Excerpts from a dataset
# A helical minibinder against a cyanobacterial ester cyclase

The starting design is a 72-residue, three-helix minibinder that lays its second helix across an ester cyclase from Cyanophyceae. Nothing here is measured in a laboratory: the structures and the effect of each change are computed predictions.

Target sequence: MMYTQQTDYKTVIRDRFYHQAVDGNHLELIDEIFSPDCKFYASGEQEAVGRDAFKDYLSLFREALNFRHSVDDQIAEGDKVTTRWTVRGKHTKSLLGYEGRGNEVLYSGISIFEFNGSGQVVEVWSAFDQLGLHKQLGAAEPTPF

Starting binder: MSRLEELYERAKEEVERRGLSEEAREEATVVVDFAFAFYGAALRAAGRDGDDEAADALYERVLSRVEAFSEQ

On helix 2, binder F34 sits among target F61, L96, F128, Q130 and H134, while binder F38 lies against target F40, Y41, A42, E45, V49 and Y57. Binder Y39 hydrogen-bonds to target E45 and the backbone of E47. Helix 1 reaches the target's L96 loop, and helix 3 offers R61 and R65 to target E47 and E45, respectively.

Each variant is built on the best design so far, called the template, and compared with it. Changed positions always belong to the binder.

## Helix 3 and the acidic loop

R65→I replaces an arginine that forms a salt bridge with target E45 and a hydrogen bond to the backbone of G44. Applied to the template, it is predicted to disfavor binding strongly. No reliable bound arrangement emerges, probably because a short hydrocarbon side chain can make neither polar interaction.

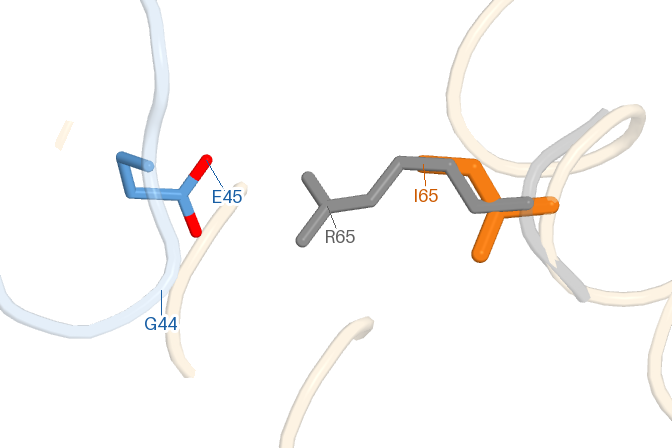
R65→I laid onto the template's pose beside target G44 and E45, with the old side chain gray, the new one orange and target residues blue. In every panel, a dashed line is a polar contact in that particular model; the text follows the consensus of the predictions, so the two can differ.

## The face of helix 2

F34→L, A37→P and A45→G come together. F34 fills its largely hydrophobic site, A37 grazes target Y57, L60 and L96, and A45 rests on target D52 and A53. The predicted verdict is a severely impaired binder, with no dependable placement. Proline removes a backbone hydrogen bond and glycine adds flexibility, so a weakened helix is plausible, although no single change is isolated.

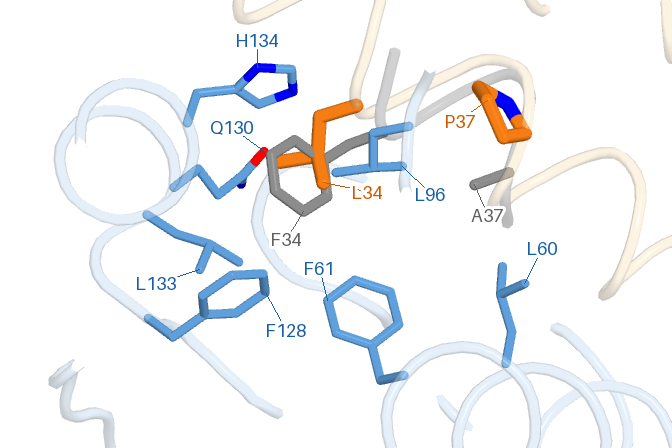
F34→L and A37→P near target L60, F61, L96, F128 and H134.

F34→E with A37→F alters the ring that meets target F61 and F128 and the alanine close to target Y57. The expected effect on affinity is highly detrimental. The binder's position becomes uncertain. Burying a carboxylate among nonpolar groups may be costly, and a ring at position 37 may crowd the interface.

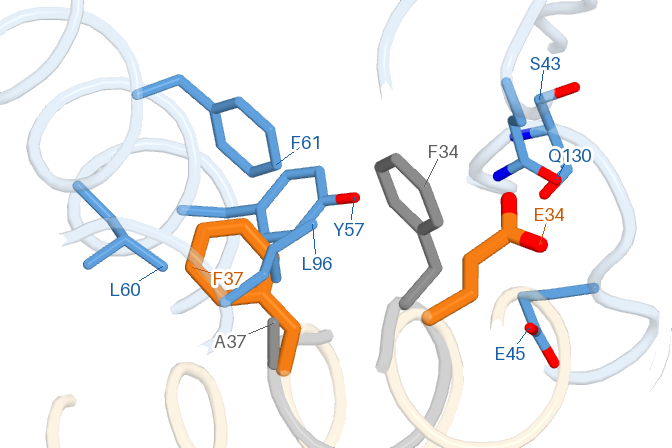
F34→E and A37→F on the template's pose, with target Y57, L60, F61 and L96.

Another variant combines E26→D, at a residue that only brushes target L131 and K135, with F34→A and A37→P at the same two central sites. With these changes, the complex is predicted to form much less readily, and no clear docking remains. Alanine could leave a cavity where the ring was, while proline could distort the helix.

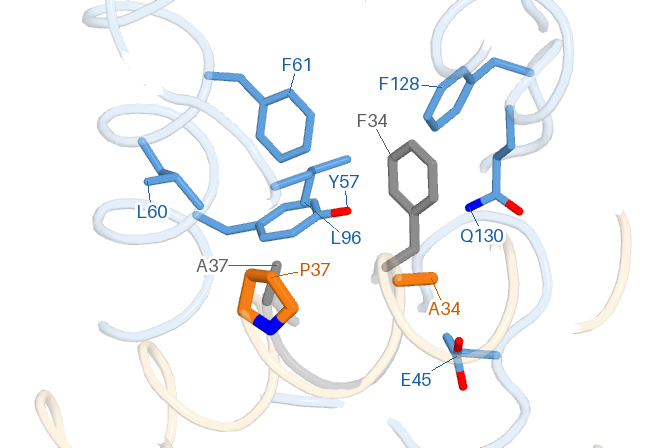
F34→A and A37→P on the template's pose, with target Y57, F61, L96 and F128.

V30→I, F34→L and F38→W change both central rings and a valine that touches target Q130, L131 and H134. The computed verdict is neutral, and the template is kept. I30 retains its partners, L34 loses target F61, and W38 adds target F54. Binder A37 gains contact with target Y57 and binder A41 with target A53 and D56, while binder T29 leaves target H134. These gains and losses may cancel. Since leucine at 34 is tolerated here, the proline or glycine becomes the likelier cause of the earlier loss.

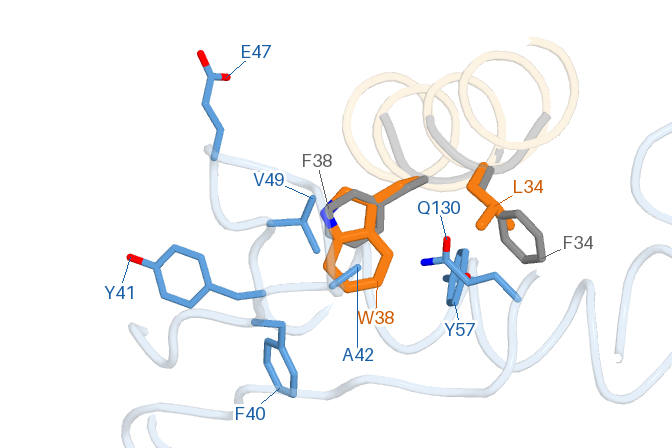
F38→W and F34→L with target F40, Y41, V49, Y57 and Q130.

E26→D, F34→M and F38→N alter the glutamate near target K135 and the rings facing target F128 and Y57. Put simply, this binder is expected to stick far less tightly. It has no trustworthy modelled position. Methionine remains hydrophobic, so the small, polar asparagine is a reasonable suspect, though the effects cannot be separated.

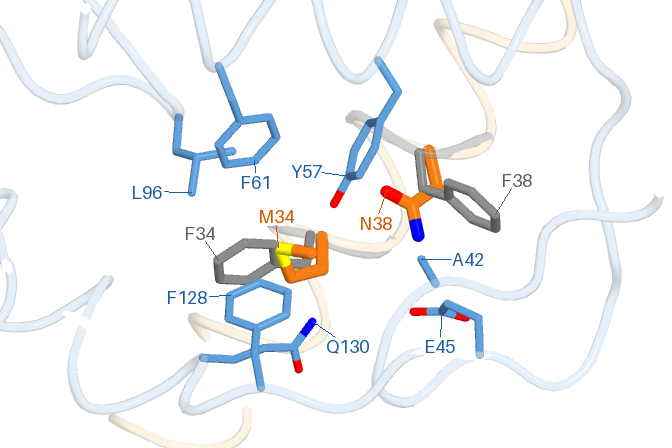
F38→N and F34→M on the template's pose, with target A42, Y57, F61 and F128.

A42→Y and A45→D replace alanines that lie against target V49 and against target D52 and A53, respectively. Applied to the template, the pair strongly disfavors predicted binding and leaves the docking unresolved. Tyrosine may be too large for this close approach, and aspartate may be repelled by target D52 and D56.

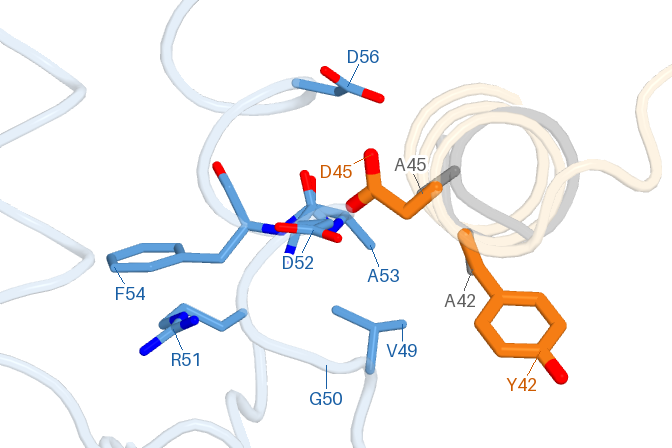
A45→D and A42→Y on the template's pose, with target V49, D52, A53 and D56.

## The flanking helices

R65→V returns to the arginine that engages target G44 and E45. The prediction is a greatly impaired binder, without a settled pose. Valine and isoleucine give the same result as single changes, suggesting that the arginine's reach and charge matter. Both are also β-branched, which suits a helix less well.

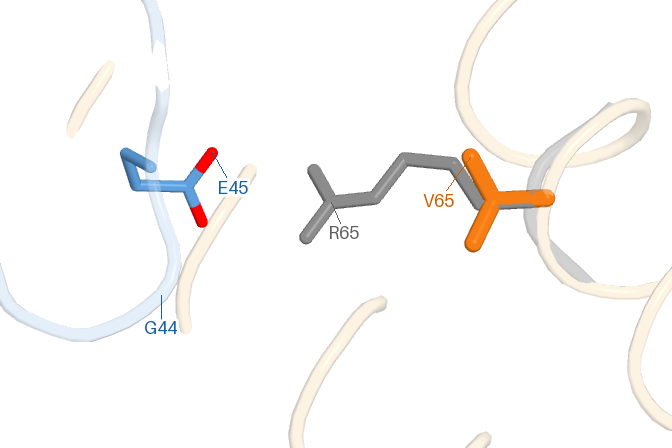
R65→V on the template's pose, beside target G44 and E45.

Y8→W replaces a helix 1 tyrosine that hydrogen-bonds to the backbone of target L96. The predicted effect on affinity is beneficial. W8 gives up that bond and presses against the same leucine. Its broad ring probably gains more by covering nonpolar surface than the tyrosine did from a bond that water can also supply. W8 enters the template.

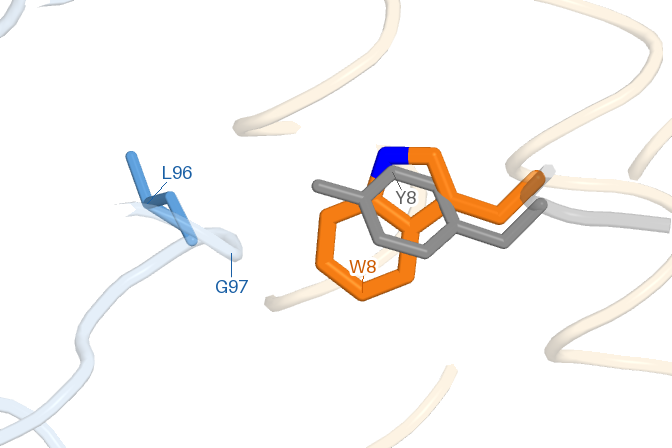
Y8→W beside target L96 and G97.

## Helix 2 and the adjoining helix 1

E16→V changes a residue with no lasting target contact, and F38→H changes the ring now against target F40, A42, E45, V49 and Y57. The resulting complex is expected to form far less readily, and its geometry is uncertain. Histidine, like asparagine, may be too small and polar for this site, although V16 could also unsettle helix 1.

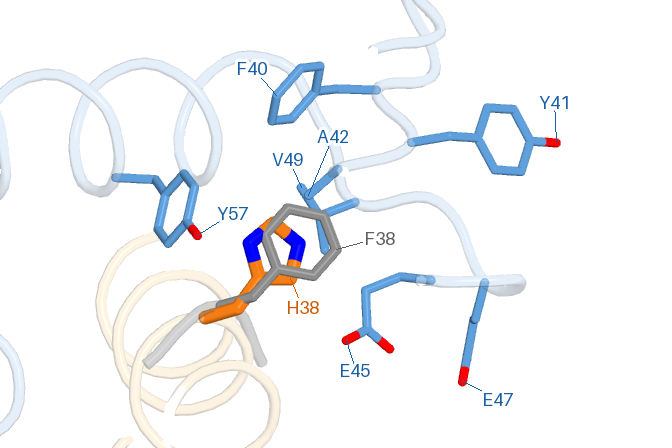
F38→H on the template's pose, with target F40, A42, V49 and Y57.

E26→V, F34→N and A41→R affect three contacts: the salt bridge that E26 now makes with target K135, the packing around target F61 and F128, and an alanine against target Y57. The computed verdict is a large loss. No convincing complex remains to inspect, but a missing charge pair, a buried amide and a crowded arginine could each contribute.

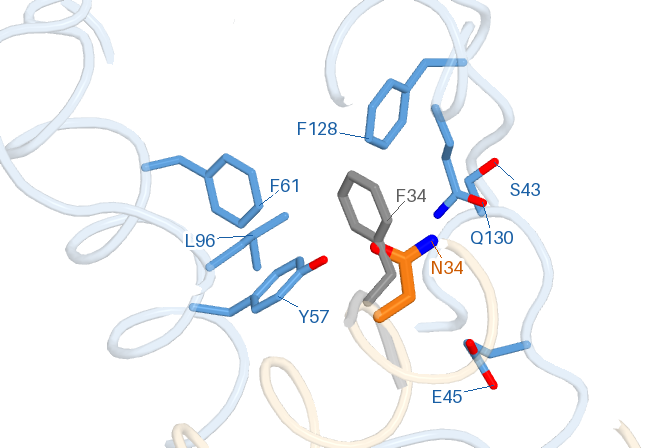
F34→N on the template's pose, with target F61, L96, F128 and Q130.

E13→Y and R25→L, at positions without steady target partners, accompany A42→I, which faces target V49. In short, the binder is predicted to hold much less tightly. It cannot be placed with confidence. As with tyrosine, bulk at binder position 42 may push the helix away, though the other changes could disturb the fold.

Description of the task ▸ Copy out every line of the data that includes "which".

Answer to this problem ▸
R65→V returns to the arginine that engages target G44 and E45. The prediction is a greatly impaired binder, without a settled pose. Valine and isoleucine give the same result as single changes, suggesting that the arginine's reach and charge matter. Both are also β-branched, which suits a helix less well.
E13→Y and R25→L, at positions without steady target partners, accompany A42→I, which faces target V49. In short, the binder is predicted to hold much less tightly. It cannot be placed with confidence. As with tyrosine, bulk at binder position 42 may push the helix away, though the other changes could disturb the fold.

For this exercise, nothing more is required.